Deutsche Asset Management, which has a 14 per cent blocking stake in the upmarket retailer, said the 250p-a-share offer undervalued the company. "We should be looking at a price well above 300p a share," the fund manager said.

Invesco Perpetual and Henderson Global Investors also voiced opposition to the buyout, which has been put forward by Dickson Poon, a Hong Kong businessman who owns 50.1 per cent of the shares.

Harvey Nichols shares fell 25p to 201.5p on fears the deal would fail. Mr Poon's buyout vehicle Broadgain said it would not improve the terms of the offer but would consider reconfiguring it as a straight takeover rather than a "scheme of arrangement".

A scheme of arrangement needs the backing of 75 per cent of the independent shares. Deutsche Asset can therefore scupper the deal as its shareholding equates to 28 per cent of the minority.
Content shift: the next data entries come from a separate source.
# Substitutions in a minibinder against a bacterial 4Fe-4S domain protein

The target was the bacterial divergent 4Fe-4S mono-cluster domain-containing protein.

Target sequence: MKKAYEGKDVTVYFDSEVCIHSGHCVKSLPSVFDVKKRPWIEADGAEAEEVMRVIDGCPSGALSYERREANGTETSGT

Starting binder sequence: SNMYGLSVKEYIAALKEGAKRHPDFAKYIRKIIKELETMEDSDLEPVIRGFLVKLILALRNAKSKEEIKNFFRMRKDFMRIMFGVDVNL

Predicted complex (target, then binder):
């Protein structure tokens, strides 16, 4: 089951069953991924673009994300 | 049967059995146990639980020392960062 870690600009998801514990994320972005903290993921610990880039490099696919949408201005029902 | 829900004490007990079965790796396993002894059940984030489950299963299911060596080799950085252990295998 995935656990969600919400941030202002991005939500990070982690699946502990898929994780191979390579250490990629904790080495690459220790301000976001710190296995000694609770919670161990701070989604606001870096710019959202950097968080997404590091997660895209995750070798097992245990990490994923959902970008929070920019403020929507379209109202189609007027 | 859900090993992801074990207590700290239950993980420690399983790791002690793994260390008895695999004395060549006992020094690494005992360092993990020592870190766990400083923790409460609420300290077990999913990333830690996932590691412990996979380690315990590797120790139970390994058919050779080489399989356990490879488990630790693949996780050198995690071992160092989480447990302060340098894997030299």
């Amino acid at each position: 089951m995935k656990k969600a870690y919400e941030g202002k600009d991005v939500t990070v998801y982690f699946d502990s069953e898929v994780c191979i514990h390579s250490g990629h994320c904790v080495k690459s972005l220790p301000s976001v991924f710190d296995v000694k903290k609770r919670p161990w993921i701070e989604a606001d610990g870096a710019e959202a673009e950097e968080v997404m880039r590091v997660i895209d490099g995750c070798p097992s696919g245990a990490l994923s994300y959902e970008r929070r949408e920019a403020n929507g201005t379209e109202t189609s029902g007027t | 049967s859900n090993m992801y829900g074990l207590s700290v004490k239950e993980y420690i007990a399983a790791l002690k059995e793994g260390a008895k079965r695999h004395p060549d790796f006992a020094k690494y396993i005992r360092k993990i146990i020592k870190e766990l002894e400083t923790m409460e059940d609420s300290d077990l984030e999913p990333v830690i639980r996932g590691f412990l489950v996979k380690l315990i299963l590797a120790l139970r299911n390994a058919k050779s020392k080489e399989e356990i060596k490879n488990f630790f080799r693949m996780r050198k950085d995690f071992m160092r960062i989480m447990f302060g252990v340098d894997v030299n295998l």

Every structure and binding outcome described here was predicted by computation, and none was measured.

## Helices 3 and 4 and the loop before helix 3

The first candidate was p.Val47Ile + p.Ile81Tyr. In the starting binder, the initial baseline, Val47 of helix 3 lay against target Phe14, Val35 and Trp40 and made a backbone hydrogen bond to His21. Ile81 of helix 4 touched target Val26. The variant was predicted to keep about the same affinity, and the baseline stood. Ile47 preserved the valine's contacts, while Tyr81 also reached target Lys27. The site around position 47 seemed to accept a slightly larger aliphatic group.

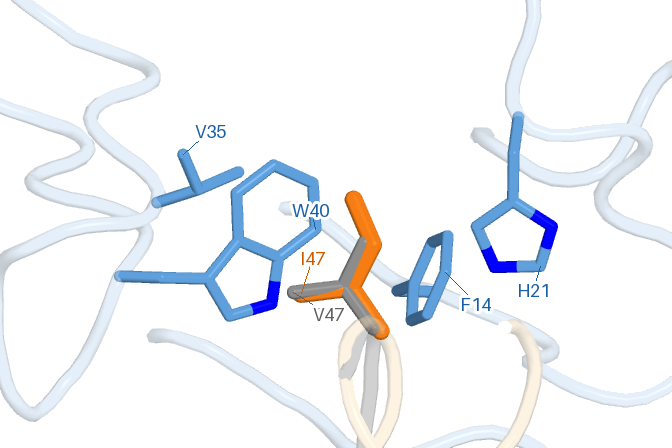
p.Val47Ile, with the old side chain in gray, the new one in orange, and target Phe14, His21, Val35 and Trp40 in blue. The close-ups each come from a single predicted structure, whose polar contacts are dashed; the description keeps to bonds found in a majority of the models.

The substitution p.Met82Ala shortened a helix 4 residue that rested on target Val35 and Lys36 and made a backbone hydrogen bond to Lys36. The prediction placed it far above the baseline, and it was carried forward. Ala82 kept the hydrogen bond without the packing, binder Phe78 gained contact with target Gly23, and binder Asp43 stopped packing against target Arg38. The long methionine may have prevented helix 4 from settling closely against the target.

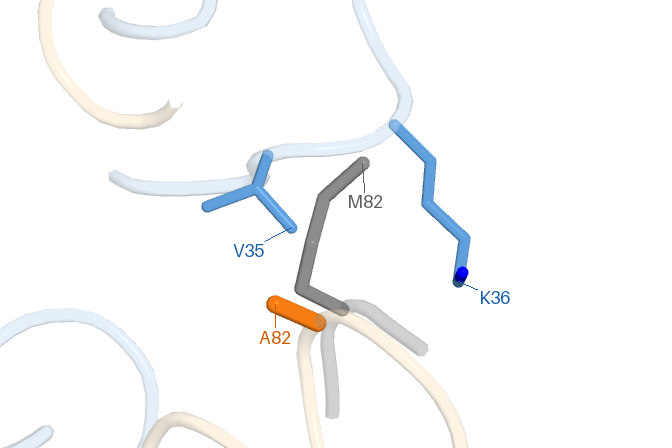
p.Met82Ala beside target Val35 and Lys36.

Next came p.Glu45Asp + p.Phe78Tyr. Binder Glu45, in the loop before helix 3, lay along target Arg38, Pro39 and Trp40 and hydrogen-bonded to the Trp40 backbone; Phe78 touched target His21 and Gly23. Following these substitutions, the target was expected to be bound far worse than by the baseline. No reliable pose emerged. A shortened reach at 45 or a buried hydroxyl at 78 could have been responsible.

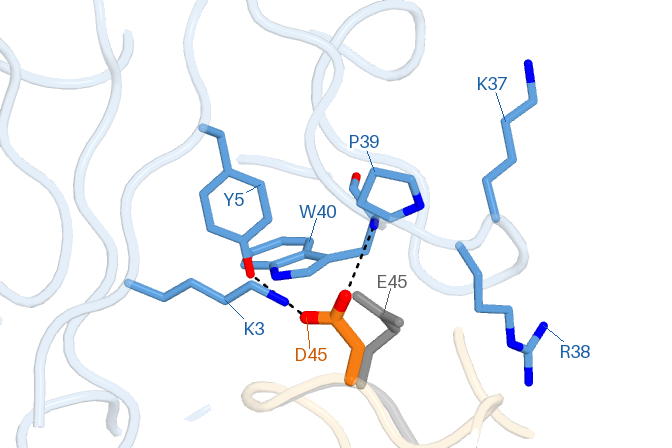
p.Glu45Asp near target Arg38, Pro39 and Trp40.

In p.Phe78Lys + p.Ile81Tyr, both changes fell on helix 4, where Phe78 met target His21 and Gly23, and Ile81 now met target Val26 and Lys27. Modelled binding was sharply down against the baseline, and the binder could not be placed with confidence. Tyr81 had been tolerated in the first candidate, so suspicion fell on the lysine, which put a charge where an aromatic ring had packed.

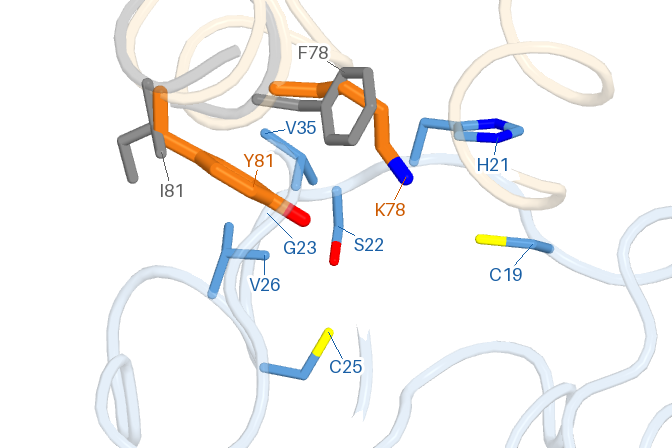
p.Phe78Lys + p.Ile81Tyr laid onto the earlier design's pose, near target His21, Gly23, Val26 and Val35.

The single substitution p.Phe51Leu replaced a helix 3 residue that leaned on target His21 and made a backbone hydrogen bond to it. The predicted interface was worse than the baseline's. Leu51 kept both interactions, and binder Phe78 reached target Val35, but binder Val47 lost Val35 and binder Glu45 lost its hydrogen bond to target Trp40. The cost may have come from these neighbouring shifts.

But Mr Poon's advisers said Broadgain might switch to a straight takeover offer, which would enable it to apply to the Financial Services Authority to delist the company if it could secure 75 per cent of the total equity. This would leave dissenting institutions in limbo with a large minority stake in a private company. However the FSA said: "It's not an automatic delisting. The FSA has some discretion on this."

Colin Hughes, at Henderson, said he was prepared to stand up to Mr Poon. "Come on then," he said. "Let's have a debate. I'm not spoiling for a fight but this offer is not fair value, full stop."

Institutions expressed concerns that Mr Poon might pursue various "nuclear" options such as dismissing the non-executives or allowing operating costs to escalate.

Harvey Nichols announced half-year results showing an 19 per cent fall in profits to £5.6m, with like-for-like sales down 0.8 per cent on last year. The current trading statement was more positive, with underlying sales in the four weeks since 28 September up by 5.3 per cent. Analysts reckoned like-for-like sales at the flagship store in London's Knightsbridge were up by 3 to 4 per cent, though the company said trading at its top store was "difficult and volatile".

Mr Hughes at Henderson, which owns 1 per cent of the shares, said Mr Poon's offer was "backward looking" as it ignored the new store in Edinburgh and a planned new outlet in Manchester.

Deutsche Asset Management added that models based on cash flow return on investment could give a theoretical value of 350p a share, it said.